If you’re home all day, you may be tempted to take more naps. While a short power nap early in the afternoon can be useful to some people, it’s best to avoid long naps or naps later in the day that can hinder nighttime sleep.

Stay Active

It’s easy to overlook exercise with everything happening in the world, but regular daily activity has numerous important benefits, including for sleep.

If you can go for a walk while maintaining a safe distance from other people, that’s a great option. If not, there is a wealth of resources online for all types and levels of exercise.  Many gyms and yoga and dance studios are live-streaming free classes during this period of social distancing.

Practice Kindness and Foster Connection

It might not seem critical to your sleep, but kindness and connection can reduce stress and its harmful effects on mood and sleep.

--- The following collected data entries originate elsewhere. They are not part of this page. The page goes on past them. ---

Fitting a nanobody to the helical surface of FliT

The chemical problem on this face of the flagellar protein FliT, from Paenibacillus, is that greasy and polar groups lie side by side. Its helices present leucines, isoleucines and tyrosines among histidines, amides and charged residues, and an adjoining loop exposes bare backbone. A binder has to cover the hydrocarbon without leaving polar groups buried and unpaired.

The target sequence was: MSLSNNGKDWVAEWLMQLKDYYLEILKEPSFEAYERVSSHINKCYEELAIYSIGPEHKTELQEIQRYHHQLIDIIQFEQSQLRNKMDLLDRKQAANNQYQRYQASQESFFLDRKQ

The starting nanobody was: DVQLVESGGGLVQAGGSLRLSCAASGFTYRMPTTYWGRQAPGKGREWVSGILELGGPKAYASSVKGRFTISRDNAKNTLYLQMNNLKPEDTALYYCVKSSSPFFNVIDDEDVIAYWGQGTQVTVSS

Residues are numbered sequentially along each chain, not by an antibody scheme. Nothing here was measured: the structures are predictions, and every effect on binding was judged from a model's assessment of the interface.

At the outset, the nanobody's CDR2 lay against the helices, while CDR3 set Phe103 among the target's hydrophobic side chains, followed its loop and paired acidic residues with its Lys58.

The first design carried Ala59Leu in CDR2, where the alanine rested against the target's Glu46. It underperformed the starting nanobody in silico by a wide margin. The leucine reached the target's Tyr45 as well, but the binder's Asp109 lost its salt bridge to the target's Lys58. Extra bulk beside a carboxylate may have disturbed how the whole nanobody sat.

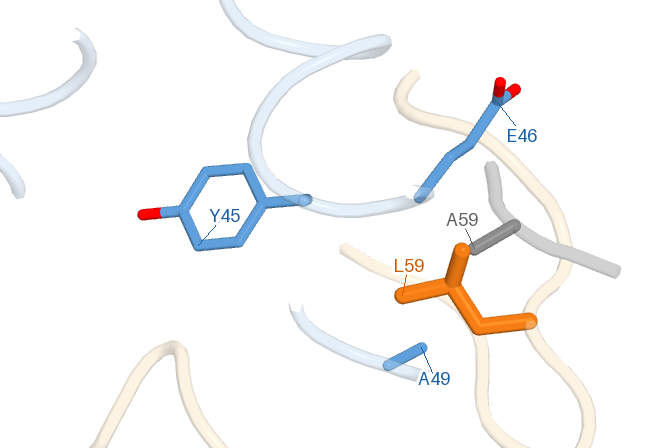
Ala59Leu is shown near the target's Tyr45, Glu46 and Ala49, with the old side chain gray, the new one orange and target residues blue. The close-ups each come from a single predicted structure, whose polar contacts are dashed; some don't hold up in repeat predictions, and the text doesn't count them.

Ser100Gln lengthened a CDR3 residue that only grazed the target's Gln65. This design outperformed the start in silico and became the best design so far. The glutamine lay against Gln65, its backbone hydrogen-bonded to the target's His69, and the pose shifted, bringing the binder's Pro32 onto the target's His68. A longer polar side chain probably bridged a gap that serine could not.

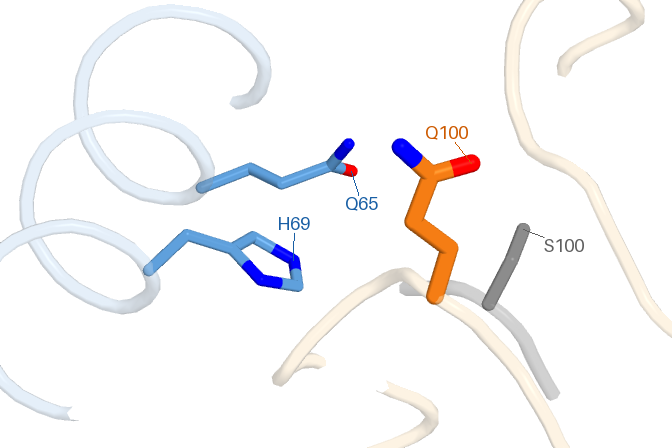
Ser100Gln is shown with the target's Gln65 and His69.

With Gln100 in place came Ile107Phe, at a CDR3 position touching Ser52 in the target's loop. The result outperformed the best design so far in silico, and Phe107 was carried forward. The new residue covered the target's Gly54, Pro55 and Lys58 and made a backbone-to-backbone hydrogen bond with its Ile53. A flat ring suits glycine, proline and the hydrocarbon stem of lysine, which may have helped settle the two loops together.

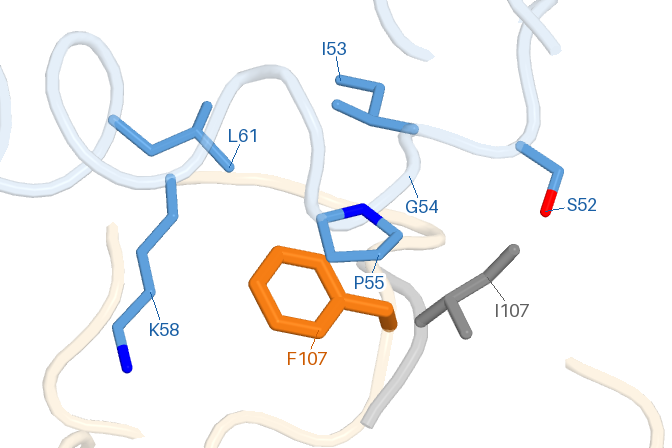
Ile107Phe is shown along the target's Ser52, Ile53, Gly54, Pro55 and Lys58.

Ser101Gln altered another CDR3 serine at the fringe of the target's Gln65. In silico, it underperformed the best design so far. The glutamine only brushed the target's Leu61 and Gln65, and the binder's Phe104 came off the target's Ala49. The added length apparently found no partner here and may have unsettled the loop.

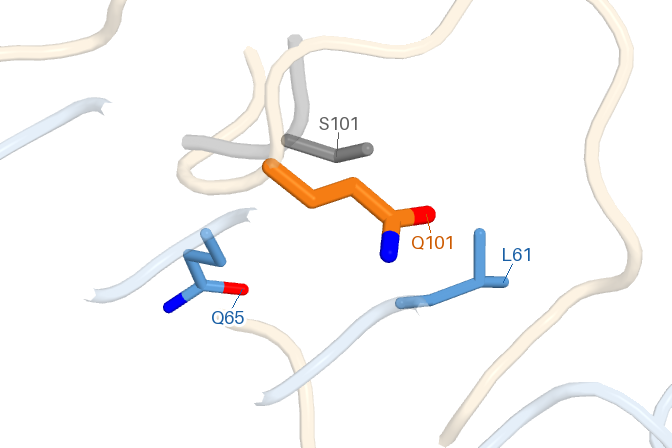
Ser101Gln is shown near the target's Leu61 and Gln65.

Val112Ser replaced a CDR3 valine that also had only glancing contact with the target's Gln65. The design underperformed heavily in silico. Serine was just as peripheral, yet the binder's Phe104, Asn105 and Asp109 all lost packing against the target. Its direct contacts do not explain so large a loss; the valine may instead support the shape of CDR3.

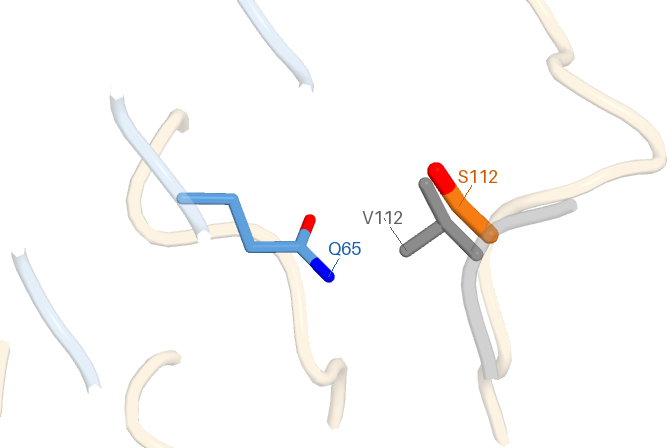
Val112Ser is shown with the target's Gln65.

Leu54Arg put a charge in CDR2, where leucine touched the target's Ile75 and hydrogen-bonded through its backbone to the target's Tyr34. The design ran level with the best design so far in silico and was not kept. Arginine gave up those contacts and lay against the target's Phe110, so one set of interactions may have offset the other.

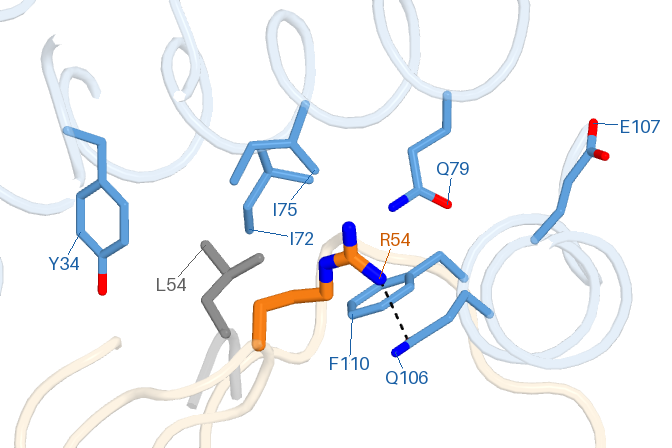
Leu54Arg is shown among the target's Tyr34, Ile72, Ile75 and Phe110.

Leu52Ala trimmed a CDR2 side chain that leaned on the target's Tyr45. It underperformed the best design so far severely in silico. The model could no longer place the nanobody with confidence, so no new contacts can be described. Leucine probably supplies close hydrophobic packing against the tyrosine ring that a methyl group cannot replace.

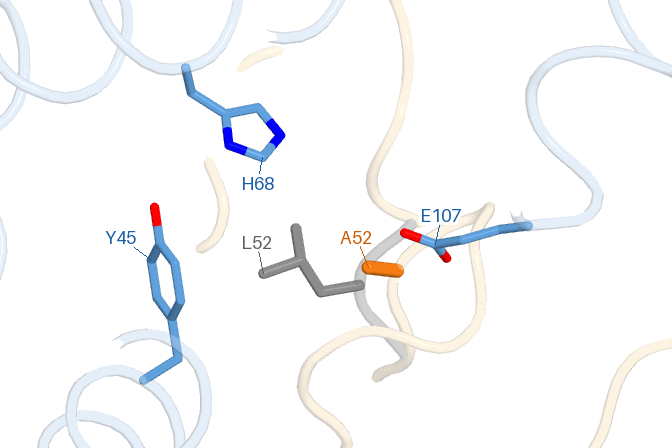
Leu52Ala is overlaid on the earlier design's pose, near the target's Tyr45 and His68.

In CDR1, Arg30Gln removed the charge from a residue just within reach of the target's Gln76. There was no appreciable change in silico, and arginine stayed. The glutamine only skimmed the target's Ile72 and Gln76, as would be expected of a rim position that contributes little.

Despite all the bad news that you may come across, try to find some positive stories, such as how people are supporting one another through the pandemic. You can use technology to stay in touch with friends and family so that you can maintain social connections despite the need for social distancing.

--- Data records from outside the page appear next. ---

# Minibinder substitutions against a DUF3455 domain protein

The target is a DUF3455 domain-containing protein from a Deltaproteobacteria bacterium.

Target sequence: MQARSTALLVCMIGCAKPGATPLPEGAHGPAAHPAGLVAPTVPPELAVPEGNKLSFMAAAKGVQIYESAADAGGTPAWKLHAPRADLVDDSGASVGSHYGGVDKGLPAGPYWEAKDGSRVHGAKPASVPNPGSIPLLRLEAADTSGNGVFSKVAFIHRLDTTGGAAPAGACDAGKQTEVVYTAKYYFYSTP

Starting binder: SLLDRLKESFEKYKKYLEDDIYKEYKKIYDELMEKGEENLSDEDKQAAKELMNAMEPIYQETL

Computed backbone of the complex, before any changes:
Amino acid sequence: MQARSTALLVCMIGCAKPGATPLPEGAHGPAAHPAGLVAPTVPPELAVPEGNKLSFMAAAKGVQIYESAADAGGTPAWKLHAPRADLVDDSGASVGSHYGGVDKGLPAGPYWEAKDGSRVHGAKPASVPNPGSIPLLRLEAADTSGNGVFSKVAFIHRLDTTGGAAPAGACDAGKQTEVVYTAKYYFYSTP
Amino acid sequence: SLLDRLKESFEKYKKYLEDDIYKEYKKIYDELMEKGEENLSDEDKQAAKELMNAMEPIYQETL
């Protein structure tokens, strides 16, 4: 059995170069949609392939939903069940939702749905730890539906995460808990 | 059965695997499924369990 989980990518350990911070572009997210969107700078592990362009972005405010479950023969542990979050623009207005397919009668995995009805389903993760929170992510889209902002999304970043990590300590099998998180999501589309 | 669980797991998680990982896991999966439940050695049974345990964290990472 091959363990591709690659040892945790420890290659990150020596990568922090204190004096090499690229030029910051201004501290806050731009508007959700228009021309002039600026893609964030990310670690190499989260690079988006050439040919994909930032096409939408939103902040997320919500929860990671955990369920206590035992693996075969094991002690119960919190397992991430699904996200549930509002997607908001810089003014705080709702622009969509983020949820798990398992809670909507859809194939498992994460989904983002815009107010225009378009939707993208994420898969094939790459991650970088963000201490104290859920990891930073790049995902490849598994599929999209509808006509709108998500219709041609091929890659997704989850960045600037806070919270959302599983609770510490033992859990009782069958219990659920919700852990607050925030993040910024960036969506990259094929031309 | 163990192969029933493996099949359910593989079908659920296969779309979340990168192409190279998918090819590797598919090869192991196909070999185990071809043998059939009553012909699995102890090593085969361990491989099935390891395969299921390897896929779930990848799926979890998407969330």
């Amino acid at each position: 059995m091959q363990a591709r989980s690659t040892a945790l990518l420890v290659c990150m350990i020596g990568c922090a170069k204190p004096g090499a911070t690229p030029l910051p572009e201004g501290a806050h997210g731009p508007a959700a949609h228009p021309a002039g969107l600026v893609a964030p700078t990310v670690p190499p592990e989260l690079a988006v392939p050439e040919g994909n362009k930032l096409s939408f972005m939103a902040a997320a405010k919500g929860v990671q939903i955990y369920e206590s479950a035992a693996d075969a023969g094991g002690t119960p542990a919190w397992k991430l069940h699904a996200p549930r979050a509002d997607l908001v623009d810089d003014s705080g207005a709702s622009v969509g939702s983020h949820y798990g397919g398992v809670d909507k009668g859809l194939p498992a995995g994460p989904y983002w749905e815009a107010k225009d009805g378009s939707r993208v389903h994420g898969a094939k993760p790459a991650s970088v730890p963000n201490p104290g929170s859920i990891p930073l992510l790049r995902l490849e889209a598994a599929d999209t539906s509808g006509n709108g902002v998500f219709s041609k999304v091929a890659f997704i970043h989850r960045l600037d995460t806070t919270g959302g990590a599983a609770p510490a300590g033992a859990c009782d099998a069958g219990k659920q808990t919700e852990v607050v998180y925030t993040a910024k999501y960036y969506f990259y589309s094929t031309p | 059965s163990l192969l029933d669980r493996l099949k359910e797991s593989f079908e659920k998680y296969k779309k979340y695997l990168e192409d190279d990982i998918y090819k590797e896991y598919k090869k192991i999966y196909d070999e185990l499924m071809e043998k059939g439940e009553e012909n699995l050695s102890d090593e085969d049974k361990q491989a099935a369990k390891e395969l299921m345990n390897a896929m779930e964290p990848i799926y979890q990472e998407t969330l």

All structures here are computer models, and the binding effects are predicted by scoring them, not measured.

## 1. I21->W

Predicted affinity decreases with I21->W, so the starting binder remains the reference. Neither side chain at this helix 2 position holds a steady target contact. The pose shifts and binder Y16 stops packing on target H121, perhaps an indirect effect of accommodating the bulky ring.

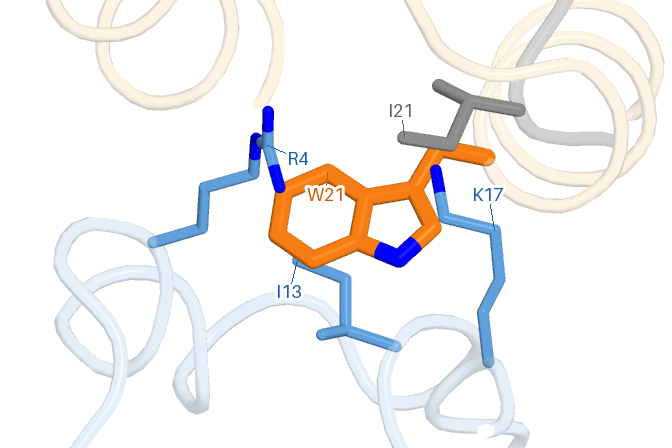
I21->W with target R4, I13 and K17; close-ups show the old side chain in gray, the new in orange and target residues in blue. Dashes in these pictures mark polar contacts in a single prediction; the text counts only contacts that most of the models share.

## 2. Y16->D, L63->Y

Utilize Relaxation Techniques

Finding ways to relax can be a potent tool in improving your sleep. Deep breathing, stretching, yoga, mindfulness meditation, calming music, and quiet reading are just a few examples of relaxation techniques that you can build into your routines. If you’re not sure where to get started, check out smartphone apps like Headspace and Calm that have programs designed for people new to meditation.

Another relaxation strategy during this pandemic is to avoid becoming overwhelmed by coronavirus-related news. For example, you can try techniques including:

  • Bookmarking one or two trusted news sites and visiting them only during a limited, pre-set amount of time each day.
  • Cutting down the total time that you spend scrolling on social media. If you want a hand in this effort, a number of apps can monitor and even block your time on social media sites or apps each day.
  • Scheduling phone or video calls with friends and family and agreeing in advance to focus on topics other than the coronavirus.

Watch What You Eat and Drink

Keeping a healthy diet can promote good sleep. In particular, be cautious with the intake of alcohol and caffeine, especially later in the day, as both can disrupt the quantity and quality of your sleep.

Contact Your Doctor if Necessary

If you have severe or worsening sleep or other health problems, it is advisable to be in touch with your doctor. Many doctors are increasing availability via email or telemedicine to allow patients to discuss concerns without having to physically visit their office.